Start revving up your engines: Thousands of hot rods and their drivers will be rolling into the New York State Fairgrounds this weekend for the annual Syracuse Nationals.
This year’s event, hosted by Right Coast Association, will draw more than 400 vendors, 7,500 hot rods and more than 86,000 patrons to the largest car show in the Northeast. The fairgrounds will be filled from the main gate to the midway with automotive fanatics, car-world celebrities, engine aficionados and pinstriping artists.
The Nationals isn’t some run-of-the-mill award show for best-sounding engine or sleekest paint job. It’s more of a laid-back car cruise, and with no designated parking spaces for participants, drivers can find any spot that’s up for grabs. (Shade-tree locations around Chevy Court go fast, however.)
“It’s really nice to have a family hang out for the day and walk around and see the cars,” said Dave Tucci of Tucci Hotrods in Marcy. “And you’re free to go whenever. You don’t have to stay parked there all day like at some car shows.”
The easygoing atmosphere allows attendees to jawbone with the cars’ owners, while vendors can lend one-on-one perspectives. “There’s a whole bunch of car vendors from the industry selling parts, giving technical support,” Tucci said. “Everything that’s revolved around the classic car, the hot rod, the muscle car-type thing, they’re there to answer questions.”
There are plenty of activities throughout the weekend, such as a flea market consisting of car parts and other novelties, musical entertainment on several stages (including gigs with The Coachmen, Grit N Grace and El Kabong) and a car corral consisting of used wheels for sale. Celebrities from automotive-related TV series and movies will also sign autographs and snap photos with eager fans. This year’s lineup includes artist Kenny Youngblood, Hot Rod magazine editor Steve Magnante, the cast of Shift and Steer, Jungle Pam and American Graffiti’s Oscar-nominated actress Candy Clark.
An incentive in previous years was the annual hot rod giveaway to one of the 7,500 car registrants. But this year’s Nationals will instead offer a garage gear giveaway, which will include a toolbox, a car lift and other components that would fill a garage.
If you’re more of an artistic type, check out the annual Artie’s Party, taking place inside the Horticulture Building.

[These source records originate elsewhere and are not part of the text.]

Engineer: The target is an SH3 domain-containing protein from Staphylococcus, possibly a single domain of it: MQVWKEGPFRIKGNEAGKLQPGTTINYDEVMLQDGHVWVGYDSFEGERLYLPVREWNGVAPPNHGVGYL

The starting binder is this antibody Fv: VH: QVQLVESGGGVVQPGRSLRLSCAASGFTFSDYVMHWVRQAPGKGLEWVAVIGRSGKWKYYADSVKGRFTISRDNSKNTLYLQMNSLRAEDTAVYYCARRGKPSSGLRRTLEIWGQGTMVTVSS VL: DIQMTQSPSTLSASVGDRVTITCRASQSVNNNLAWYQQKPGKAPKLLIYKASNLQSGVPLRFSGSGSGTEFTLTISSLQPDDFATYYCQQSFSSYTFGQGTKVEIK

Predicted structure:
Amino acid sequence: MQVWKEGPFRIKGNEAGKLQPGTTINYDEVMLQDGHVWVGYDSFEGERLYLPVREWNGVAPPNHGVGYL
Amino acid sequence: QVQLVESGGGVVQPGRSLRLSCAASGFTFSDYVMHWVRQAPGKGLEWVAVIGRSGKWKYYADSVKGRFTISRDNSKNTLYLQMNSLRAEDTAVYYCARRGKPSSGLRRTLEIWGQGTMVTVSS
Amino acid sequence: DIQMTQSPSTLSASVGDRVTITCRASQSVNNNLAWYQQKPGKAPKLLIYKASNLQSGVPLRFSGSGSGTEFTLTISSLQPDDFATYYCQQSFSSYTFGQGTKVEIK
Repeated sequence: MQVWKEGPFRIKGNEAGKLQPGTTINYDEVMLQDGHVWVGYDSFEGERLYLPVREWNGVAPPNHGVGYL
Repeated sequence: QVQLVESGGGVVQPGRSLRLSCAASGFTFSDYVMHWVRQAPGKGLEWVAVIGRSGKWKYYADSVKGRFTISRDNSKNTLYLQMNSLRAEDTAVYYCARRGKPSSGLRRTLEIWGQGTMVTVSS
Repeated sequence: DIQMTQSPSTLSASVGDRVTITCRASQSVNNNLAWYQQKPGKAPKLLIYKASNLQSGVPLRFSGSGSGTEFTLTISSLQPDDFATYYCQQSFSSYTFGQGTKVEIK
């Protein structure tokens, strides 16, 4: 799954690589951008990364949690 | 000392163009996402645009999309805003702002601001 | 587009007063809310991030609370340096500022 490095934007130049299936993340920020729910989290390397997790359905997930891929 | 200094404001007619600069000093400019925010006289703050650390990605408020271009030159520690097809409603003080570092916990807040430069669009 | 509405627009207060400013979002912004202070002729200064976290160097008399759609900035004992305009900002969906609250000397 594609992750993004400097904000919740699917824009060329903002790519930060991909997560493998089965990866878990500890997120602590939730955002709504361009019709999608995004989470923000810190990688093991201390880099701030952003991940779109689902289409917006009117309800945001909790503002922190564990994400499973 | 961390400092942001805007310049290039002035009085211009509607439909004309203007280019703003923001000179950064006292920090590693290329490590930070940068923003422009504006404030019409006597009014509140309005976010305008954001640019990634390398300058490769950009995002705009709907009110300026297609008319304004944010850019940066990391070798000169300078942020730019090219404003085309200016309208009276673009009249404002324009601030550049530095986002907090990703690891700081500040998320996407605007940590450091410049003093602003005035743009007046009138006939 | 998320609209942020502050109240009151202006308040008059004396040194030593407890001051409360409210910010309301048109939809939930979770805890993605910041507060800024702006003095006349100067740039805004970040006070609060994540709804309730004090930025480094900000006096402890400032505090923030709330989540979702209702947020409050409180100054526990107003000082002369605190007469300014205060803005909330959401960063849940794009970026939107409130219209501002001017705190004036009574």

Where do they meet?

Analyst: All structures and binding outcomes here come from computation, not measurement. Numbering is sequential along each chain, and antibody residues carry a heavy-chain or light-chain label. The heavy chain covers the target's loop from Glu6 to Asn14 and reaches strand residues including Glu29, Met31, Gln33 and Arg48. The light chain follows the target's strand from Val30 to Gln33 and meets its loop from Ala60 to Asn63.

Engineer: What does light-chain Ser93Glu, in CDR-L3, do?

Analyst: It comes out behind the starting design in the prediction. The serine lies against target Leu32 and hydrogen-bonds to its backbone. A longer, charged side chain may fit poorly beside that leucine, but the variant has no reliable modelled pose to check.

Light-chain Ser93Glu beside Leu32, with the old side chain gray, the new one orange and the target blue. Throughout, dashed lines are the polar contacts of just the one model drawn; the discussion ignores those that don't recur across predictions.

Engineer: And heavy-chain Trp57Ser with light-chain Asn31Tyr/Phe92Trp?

Artie’s Party was born 10 years ago in the South Carolina pinstriping shop of Art Schilling. When Syracuse Nationals event director Bob O’Connor stopped at Schilling’s shop, he inquired about the original and swapped artwork on the walls. Schilling explained that he and some of his closest pinstriping friends get together and have a party, where they paint, swap ideas, and consume copious amount of pizza and soda.
O’Connor asked Schilling to bring Artie’s Party to the Syracuse Nationals nine years ago, and it’s now one of the weekend’s signature favorites. Schilling has also made it a charitable event, with each piece auctioned off delivering 100 percent of the proceeds to the Ronald McDonald House. Last year Artie’s Party raised $78,000 for the cause.
Artie’s Party will consist of 70 international artists from Japan, Norway, Italy, England, New Zealand and Canada. “These guys are really the top automotive artists when it comes to pinstriping and airbrushing,” Schilling said.
Watch Schilling talk about his charity event, with a demonstration from a young pinstriper:
Attendees can gather around these artists as they paint a plethora of items, pictures that will be hung in frames, including garbage cans, golf carts and even the occasional toilet seat. “I striped a brand-new $1,000 Gibson Les Paul guitar that will be auctioned off,” Schilling said.
There will be three auctions on Friday and Saturday, 11 a.m., 1 and 3 p.m., and two on Sunday, 11 a.m. and 1 p.m. “You get to see these guys in progress doing stuff,” Schilling said, “so that’s what makes it really neat because most of the time people don’t get to see this.”
The Syracuse Nationals consistently brings back familiar faces but is always looking for newcomers to join the already large crowds and its cult-like following. “We talk to a lot of people and they’re always excited to go back to the Nationals,” said Tucci, “and then we have a lot of new people as well with new cars to debut.”